Jeff Weaver, Sanders' campaign manager, said Monday that the campaign is in "regular contact" with potential superdelegate backers, many of whom aren't ready to make their support public. (Still, "we don't have like 300 superdelegates waiting to endorse Bernie tomorrow," Devine quipped.)
The problem is that there really aren't that many uncommitted superdelegates left, at least compared to past years. Of the just over 700 total superdelegates, almost 500 have already backed a candidate (with Clinton leading among them 469 to 29).
As for flipping superdelegates, it's certainly possible--but even in 2008, only a few dozen superdelegates who'd committed to Clinton switched their allegiance to Obama while the contested primary was still going on. And that year, unlike in 2016, far more superdelegates remained uncommitted early on in the primary, so when they backed Obama they weren't actively switching candidates.
"To make a legitimate case to the superdelegates--pledged or not--Sanders is going to have to win somewhere (or a number of somewheres) where he is not expected to win: closed primaries," Putnam said.
The history
As Clinton spokesman Brian Fallon noted on Twitter the night of the March 15 primaries, Clinton's delegate lead is already significantly bigger than President Obama's ever was during the 2008 race. Currently, the gap in pledged delegates is just over 250; in 2008, Obama's lead over Clinton hovered around 100 delegates.

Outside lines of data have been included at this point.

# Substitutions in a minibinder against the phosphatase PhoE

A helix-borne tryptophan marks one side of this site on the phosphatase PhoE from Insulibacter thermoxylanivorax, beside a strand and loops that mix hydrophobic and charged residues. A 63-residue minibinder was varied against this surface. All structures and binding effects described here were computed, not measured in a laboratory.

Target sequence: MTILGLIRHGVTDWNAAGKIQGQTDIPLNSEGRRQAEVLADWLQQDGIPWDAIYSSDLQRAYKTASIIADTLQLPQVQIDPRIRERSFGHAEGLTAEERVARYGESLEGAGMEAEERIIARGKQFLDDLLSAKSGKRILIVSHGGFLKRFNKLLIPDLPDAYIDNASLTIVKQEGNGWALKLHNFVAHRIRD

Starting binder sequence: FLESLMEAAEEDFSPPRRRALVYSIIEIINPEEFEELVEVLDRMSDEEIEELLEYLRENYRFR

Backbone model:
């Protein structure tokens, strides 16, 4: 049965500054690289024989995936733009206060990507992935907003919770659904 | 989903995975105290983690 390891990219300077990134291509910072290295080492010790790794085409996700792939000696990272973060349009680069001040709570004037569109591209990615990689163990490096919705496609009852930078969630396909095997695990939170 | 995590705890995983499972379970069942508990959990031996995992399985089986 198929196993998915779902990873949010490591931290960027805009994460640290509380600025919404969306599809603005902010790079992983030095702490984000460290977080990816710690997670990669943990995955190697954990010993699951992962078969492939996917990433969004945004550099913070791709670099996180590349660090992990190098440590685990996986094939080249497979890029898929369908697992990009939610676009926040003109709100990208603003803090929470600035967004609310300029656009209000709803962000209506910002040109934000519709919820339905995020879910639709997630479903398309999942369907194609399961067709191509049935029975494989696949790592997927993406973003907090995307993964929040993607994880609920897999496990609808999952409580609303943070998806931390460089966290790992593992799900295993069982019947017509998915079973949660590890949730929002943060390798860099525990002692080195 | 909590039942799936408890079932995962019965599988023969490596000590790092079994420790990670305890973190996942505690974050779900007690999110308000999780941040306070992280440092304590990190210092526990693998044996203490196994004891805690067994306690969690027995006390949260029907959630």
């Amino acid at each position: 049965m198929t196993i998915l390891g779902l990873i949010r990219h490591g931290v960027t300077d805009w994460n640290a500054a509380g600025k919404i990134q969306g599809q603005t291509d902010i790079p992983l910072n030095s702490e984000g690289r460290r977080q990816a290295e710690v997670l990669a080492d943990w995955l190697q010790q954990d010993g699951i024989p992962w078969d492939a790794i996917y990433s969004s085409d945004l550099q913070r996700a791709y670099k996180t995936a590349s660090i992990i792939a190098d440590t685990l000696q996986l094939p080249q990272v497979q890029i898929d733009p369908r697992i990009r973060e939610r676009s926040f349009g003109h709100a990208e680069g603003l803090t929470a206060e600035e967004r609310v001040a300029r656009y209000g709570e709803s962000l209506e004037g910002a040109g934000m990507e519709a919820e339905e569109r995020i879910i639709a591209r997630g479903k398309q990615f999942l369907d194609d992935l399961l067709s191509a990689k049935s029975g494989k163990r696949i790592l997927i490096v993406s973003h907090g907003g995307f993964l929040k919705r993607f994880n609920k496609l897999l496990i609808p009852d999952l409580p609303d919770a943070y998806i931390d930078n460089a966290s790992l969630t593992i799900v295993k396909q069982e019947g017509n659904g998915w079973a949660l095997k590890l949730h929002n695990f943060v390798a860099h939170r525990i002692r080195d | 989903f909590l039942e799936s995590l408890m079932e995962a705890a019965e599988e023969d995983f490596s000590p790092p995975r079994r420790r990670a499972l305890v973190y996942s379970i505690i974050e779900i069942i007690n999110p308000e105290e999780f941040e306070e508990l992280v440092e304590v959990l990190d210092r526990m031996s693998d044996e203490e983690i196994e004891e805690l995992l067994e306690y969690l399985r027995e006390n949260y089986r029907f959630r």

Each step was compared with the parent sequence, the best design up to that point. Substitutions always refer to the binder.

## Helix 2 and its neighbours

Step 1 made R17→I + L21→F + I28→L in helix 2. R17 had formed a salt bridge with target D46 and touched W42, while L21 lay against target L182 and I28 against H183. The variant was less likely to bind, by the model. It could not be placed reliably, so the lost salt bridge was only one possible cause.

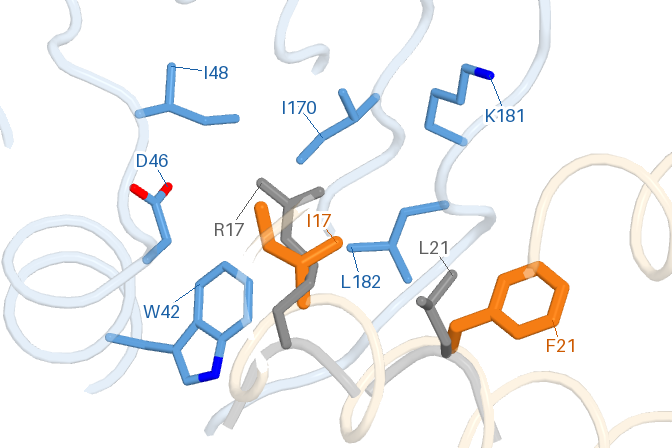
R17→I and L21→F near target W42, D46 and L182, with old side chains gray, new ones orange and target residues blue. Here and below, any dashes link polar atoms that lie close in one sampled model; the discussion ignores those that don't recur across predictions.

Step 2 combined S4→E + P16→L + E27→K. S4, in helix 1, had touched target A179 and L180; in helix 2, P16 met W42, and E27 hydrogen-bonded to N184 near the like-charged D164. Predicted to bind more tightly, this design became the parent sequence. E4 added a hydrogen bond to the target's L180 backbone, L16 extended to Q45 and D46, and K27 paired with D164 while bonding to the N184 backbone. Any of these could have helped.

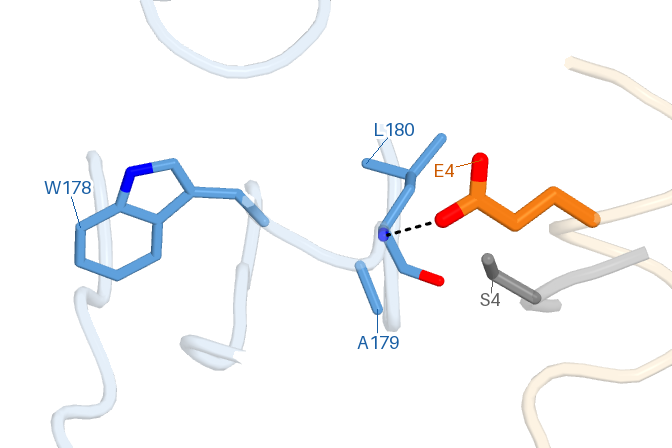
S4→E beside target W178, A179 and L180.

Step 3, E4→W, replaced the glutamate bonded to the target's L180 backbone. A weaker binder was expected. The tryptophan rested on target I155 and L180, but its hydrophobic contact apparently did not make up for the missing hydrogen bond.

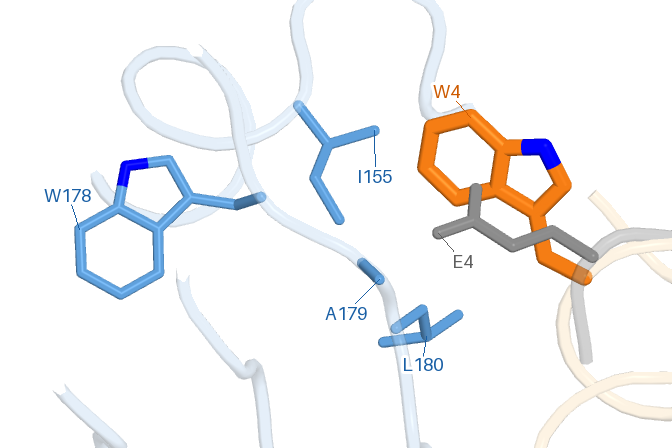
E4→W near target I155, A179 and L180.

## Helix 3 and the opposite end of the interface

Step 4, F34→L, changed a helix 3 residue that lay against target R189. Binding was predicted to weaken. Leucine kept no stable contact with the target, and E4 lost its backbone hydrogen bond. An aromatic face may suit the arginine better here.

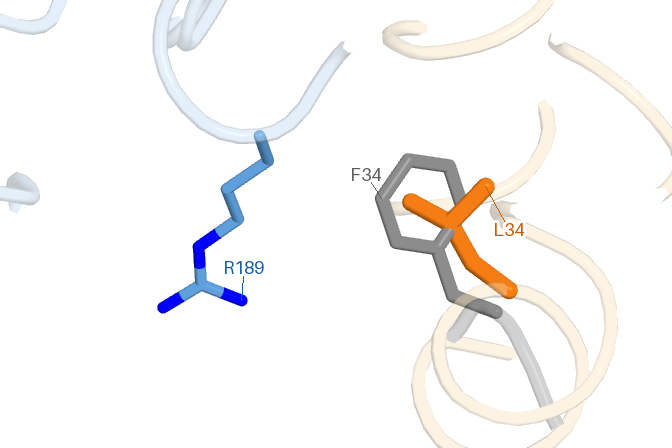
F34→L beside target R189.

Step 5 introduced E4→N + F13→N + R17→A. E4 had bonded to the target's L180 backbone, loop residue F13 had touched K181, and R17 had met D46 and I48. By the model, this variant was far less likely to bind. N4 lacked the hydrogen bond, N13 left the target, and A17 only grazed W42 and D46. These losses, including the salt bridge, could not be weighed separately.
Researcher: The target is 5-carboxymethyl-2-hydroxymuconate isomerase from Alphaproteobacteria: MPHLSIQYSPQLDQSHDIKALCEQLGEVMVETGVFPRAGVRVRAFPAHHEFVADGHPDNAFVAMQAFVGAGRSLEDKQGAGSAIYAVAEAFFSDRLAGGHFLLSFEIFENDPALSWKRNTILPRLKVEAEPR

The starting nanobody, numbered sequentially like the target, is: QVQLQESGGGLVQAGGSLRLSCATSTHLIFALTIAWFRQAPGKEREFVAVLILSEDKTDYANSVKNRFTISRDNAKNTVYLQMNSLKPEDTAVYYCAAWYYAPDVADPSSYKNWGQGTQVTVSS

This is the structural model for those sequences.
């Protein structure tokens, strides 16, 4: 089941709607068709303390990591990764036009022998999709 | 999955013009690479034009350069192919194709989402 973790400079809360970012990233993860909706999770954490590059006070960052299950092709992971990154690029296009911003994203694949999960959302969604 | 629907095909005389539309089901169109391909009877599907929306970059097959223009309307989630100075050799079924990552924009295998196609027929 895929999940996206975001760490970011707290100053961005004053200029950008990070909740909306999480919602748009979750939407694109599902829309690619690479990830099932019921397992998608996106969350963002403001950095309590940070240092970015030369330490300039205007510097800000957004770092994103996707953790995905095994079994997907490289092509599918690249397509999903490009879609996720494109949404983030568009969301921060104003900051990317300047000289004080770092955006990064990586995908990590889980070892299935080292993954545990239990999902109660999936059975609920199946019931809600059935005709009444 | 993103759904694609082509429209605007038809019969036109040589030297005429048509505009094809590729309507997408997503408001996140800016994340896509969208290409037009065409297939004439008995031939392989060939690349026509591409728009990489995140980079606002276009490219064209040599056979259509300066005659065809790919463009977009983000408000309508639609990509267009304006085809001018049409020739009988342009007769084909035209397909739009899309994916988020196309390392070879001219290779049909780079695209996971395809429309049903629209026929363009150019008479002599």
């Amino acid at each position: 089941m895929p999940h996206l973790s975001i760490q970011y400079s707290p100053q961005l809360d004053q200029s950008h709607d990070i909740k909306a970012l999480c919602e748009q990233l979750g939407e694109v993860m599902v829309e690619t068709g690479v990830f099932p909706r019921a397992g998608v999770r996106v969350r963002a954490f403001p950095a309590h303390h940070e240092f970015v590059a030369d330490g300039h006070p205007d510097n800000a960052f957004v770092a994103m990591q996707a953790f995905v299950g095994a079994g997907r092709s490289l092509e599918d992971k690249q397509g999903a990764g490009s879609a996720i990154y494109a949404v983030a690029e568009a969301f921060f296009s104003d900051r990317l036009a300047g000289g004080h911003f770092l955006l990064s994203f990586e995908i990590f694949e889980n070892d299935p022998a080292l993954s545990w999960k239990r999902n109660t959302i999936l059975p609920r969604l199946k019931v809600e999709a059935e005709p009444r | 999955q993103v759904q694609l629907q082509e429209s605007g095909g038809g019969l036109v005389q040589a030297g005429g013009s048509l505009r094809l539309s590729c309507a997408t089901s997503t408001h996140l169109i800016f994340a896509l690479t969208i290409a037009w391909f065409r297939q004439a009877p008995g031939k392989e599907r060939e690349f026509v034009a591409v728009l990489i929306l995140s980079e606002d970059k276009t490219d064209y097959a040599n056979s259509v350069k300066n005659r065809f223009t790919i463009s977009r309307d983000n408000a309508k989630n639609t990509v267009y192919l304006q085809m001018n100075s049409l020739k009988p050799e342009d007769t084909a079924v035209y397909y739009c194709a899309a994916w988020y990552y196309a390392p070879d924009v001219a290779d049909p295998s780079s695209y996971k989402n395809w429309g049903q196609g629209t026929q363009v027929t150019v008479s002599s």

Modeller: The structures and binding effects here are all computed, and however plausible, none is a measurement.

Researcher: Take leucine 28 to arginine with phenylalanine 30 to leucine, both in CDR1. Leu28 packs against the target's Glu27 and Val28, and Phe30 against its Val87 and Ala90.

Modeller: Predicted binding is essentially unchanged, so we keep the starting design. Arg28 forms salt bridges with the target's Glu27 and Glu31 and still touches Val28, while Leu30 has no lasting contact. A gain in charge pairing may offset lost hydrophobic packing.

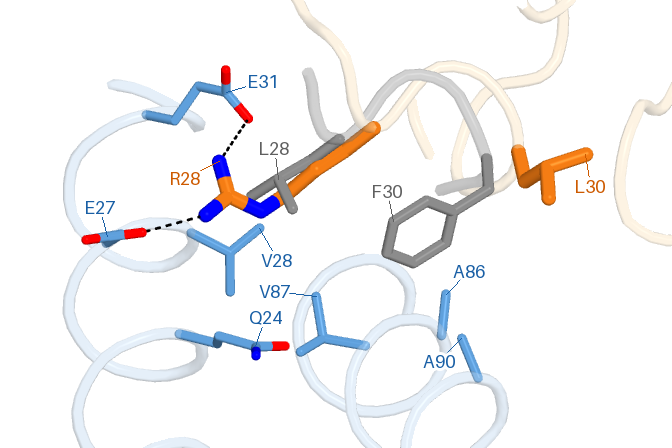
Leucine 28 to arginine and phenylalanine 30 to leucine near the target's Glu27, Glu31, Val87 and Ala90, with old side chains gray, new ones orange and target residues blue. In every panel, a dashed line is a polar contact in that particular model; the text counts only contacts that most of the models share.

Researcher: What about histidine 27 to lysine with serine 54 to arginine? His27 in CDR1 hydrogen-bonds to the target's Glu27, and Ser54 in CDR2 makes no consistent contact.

Clinton stayed in the race until June, working hard to rack up delegates wherever possible -- and she even had some big victories, in places like Ohio, Texas and Pennsylvania. Still, those victories weren't enough to help her overtake Obama's delegate lead.
One thing Sanders does have going for him is money: he's far better funded than most primary challengers, and his campaign announced Monday that he'd raised $4 million since his caucus victories last Saturday. But that still doesn't make it easy for him to have the kind of blowout wins he'd need to really get ahead in the delegate count.
Seyfang said Sanders has already far exceeded expectations for his campaign, but that it doesn't change how hard the math is for him going forward.
"They have a lot to be proud of -- it really is a very impressive showing," he said. "I don't want to say it's impossible -- because it isn't -- but it's just really, really, really pushing the bounds of plausibility."